FIG. 2 is a front view of the rod-shaped vibrator of the present invention.

FIG. 3 is a plan view of a rod-shaped vibrator of the present invention.

FIG. 4 is a front view showing another example of the rod-shaped vibrator of the present invention.

FIG. 5 is a plan view showing another example of the rod-shaped vibrator of the present invention.
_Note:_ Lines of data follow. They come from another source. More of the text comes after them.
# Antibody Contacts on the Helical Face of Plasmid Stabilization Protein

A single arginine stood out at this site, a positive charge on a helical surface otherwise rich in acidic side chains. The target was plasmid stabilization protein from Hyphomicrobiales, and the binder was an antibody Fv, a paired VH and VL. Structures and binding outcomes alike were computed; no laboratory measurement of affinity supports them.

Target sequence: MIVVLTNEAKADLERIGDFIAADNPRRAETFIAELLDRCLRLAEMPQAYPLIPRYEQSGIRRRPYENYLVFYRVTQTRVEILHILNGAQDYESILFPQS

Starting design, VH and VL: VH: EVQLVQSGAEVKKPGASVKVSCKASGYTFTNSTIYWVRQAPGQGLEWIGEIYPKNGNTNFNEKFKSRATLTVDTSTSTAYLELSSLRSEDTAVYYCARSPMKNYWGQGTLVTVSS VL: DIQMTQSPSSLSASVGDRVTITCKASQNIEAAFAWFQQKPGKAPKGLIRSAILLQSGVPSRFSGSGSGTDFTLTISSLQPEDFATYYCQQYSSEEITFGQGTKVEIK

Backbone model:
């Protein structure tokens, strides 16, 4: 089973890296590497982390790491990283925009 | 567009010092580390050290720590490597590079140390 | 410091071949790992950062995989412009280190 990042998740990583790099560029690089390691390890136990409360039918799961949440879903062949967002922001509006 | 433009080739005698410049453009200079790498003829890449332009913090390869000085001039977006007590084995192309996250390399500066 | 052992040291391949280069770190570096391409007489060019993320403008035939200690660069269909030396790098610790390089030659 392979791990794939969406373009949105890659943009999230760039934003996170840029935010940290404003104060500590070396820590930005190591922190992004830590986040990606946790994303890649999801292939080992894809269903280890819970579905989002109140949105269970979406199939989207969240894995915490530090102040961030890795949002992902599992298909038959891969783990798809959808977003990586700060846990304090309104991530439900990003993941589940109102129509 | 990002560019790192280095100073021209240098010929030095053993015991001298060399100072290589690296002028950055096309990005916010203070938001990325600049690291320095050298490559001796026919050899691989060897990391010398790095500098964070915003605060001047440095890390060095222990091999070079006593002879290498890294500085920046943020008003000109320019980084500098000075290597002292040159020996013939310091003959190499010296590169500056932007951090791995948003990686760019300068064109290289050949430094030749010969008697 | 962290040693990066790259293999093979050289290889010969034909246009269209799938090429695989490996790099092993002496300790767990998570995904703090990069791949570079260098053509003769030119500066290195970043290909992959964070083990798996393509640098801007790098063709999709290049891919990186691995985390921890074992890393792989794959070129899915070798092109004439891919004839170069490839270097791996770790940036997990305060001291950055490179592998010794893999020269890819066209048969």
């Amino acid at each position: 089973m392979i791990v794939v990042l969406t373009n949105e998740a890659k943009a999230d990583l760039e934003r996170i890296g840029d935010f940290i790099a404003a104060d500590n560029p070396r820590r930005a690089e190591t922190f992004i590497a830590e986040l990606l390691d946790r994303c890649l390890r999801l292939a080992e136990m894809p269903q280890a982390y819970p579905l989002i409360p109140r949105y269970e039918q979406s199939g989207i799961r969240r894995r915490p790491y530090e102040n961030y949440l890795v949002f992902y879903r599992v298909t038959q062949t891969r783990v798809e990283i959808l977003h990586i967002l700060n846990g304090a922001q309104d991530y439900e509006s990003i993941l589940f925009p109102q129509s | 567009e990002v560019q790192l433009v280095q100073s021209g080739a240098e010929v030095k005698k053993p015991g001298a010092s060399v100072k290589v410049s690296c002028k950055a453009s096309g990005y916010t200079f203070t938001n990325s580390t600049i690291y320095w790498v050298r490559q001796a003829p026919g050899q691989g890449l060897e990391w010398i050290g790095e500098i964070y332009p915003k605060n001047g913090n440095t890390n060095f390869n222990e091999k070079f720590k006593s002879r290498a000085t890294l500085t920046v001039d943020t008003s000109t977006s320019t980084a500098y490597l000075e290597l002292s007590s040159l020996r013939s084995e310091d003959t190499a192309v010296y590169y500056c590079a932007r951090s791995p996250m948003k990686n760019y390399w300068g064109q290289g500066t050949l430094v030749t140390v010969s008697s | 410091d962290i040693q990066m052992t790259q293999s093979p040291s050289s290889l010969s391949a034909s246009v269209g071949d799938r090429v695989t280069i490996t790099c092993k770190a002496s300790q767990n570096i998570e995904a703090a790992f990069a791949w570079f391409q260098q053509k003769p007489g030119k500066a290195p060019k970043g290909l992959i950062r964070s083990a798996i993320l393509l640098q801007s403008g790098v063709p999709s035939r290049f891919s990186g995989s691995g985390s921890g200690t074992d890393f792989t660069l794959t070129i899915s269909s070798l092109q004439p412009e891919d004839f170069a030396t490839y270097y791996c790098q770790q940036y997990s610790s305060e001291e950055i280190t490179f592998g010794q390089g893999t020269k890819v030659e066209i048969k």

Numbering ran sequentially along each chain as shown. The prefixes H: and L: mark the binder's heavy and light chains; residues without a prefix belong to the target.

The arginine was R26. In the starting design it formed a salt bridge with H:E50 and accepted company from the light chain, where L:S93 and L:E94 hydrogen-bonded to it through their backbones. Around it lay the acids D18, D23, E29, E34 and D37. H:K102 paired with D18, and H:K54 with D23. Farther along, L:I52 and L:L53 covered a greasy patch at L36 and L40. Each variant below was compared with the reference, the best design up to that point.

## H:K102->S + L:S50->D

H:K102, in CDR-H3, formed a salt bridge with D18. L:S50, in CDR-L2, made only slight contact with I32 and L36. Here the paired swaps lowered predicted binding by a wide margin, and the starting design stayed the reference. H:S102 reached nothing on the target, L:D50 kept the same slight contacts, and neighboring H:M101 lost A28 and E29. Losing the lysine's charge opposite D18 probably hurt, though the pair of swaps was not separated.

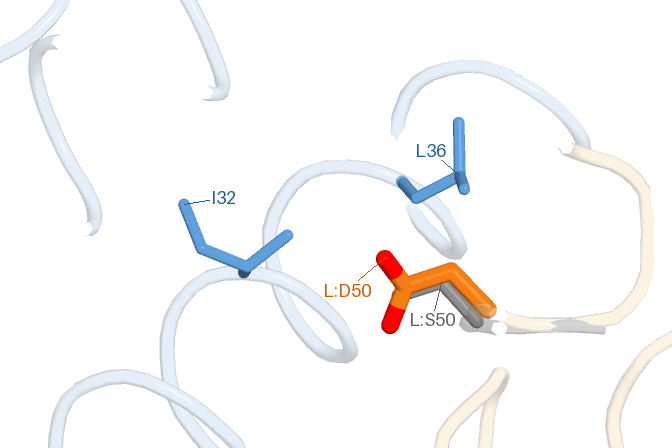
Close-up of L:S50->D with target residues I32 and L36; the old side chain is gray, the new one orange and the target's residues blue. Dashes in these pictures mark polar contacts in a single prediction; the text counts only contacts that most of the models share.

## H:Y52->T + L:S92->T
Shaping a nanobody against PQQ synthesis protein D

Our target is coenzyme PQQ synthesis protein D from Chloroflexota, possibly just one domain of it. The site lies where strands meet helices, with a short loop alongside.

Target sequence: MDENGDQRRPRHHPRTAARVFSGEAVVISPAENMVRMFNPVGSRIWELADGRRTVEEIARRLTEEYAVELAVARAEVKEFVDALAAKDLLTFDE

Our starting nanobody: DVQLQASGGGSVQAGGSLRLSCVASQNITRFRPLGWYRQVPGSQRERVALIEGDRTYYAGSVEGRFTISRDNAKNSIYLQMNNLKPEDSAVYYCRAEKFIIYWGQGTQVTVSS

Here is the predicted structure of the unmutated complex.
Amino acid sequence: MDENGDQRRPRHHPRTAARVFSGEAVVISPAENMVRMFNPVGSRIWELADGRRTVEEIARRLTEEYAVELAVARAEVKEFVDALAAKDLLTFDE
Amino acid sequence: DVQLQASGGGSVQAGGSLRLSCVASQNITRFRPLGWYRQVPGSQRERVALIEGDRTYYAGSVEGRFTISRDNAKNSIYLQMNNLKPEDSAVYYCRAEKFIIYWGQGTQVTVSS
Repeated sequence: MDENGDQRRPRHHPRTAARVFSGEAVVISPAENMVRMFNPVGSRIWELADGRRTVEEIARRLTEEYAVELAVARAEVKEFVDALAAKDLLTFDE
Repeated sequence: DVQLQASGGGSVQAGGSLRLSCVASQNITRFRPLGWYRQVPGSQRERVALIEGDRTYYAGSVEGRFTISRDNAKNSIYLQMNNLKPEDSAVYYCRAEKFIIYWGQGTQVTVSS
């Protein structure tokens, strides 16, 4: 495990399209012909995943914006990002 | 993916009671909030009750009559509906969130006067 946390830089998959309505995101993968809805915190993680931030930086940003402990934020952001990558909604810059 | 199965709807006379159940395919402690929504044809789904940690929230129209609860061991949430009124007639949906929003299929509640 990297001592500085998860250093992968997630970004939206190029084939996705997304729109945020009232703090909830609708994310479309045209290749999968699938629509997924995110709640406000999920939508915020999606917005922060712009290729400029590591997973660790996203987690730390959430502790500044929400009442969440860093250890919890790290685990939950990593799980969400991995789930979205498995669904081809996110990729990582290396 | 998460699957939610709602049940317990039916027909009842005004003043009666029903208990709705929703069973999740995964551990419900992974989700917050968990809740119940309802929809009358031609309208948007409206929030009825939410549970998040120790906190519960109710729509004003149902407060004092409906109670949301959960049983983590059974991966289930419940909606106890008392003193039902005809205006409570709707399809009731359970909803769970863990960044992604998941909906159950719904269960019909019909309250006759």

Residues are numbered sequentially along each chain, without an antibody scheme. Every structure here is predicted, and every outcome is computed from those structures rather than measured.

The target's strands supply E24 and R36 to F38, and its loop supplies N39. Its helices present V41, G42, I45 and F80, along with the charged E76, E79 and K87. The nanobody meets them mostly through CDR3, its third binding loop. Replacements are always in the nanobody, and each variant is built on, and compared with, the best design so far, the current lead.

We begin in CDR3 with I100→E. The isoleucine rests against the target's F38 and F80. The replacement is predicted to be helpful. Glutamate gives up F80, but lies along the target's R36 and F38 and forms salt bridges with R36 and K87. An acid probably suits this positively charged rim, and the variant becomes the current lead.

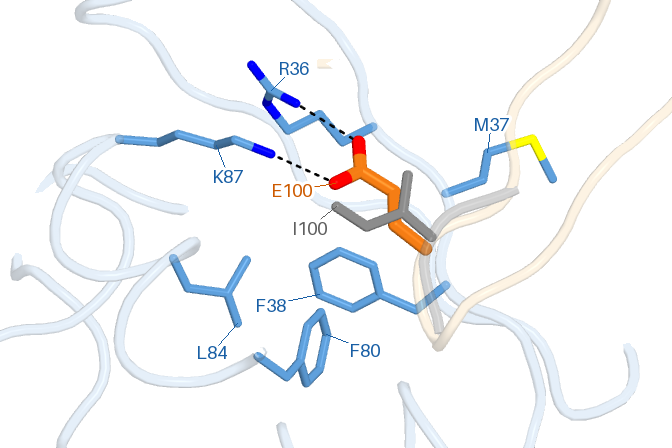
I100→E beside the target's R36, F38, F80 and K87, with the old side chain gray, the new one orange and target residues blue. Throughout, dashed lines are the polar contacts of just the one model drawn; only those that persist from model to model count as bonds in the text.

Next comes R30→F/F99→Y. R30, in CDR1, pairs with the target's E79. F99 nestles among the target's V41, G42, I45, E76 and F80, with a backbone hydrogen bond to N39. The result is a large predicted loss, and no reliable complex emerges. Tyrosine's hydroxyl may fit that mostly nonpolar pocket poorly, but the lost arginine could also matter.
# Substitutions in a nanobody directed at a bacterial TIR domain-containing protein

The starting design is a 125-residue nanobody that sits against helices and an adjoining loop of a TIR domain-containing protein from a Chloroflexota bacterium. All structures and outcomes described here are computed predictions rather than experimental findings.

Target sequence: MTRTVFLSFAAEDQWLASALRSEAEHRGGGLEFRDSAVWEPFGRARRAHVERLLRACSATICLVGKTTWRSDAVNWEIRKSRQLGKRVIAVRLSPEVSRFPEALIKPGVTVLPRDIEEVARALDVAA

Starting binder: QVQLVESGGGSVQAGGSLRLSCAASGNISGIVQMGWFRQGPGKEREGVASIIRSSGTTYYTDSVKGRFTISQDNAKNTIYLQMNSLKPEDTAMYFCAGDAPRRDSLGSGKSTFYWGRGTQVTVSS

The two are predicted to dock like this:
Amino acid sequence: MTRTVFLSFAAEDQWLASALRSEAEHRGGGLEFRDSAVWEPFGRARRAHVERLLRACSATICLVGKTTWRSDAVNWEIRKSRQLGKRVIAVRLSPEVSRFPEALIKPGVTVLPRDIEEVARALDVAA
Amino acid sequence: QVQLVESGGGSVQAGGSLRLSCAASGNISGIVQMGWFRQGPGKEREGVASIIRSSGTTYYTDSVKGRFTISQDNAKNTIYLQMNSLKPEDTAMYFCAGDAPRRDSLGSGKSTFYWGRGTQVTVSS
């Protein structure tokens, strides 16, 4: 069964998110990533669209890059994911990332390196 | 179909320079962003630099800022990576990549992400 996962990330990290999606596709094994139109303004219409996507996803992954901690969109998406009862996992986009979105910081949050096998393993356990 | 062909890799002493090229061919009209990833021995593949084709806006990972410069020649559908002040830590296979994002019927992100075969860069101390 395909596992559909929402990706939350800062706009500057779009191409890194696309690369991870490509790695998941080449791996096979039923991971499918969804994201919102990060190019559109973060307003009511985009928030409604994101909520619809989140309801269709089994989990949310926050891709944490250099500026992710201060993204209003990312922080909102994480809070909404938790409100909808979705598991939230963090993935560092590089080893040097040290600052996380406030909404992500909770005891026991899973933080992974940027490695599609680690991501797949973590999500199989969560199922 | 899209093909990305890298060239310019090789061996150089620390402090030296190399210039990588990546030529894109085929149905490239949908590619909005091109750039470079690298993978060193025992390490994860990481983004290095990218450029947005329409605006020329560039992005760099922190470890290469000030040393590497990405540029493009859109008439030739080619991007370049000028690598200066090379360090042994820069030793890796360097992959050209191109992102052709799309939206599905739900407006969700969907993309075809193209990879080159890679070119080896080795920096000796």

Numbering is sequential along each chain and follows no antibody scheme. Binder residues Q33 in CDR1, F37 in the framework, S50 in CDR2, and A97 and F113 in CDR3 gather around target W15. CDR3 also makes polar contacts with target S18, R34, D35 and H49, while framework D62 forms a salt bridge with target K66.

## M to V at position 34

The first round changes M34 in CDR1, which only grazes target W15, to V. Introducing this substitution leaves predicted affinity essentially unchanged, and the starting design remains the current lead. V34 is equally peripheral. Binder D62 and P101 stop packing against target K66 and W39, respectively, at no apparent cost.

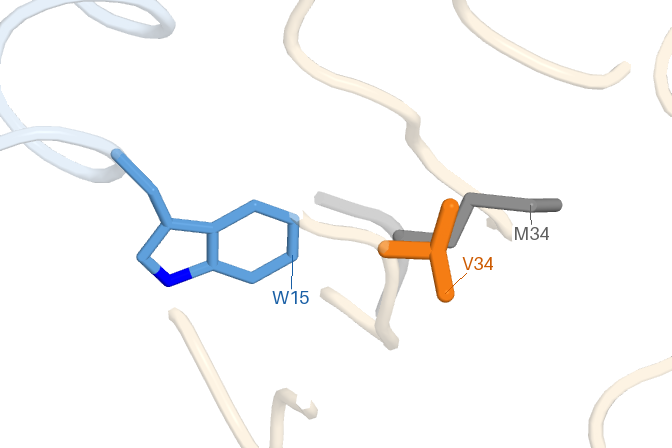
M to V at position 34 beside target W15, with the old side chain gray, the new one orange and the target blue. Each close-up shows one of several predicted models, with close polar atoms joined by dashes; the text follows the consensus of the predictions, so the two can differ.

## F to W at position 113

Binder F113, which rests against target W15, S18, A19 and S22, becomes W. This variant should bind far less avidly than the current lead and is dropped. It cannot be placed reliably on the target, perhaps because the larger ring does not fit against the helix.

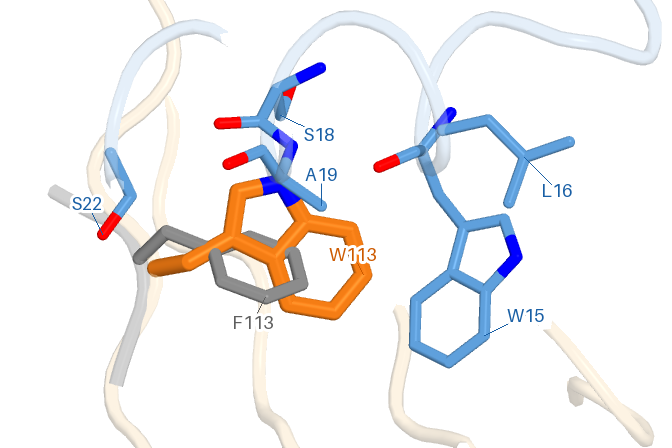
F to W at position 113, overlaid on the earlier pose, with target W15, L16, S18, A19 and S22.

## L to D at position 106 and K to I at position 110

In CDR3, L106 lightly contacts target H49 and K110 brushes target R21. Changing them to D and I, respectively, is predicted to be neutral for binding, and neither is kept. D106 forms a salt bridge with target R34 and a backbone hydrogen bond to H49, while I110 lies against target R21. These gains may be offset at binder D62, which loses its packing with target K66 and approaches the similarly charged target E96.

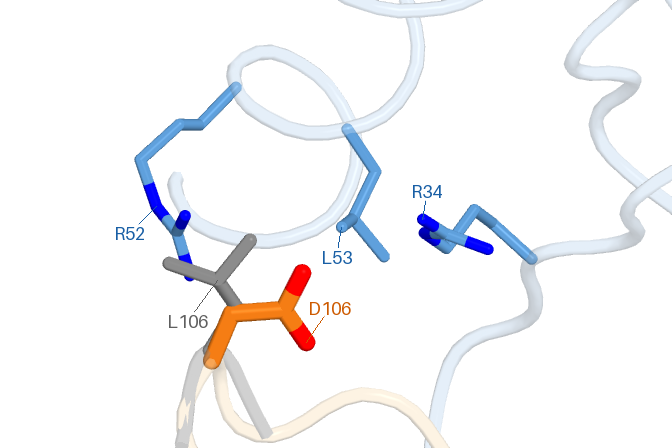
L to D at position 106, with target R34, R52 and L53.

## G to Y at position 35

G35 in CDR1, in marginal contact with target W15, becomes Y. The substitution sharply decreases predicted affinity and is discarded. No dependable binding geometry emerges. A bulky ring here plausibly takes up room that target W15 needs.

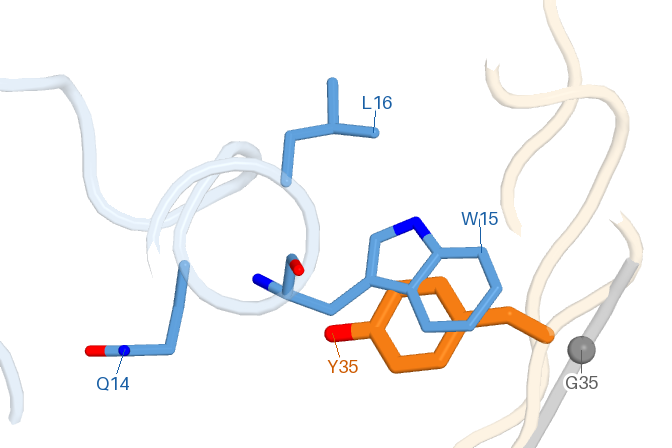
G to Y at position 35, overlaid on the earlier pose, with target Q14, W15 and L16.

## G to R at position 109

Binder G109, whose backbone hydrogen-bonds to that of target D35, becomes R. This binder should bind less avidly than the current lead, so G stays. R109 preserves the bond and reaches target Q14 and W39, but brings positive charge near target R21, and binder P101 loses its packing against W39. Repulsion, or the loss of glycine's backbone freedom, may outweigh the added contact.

FIG. 6 is a front view of an eccentric weight-type vibrator of the rod-shaped vibrator of the present invention.

[Explanation of symbols]

 1 Formwork 2 Rod Vibrator 2a Rod Vibrating Shaft 3 Vibrating Arm 4 Reinforcing Bar 5 Mortar 6 Vibration Transmission Surface 7 Electric Motor 8 Vibrator 9 Rotating Shaft 10 Vibration Shaft

Continuation of front page (51) Int.Cl. ⁶ Identification number Office reference number FI Technical display location B28B 17/00 Z C04B 38/02 A

Claims (3)

[Claims] 1. A rod-shaped vibrator having a plurality of vibrating arms protruding from the outer periphery of a rod-shaped vibrating shaft in the rod-shaped vibrator. 2. A vibration defoaming method for mortar, which comprises inserting the rod-shaped vibrator according to claim 1 into a mortar in a mold to defoam. 3. The vibration defoaming method according to claim 2, wherein the mortar is a mortar for lightweight cellular concrete.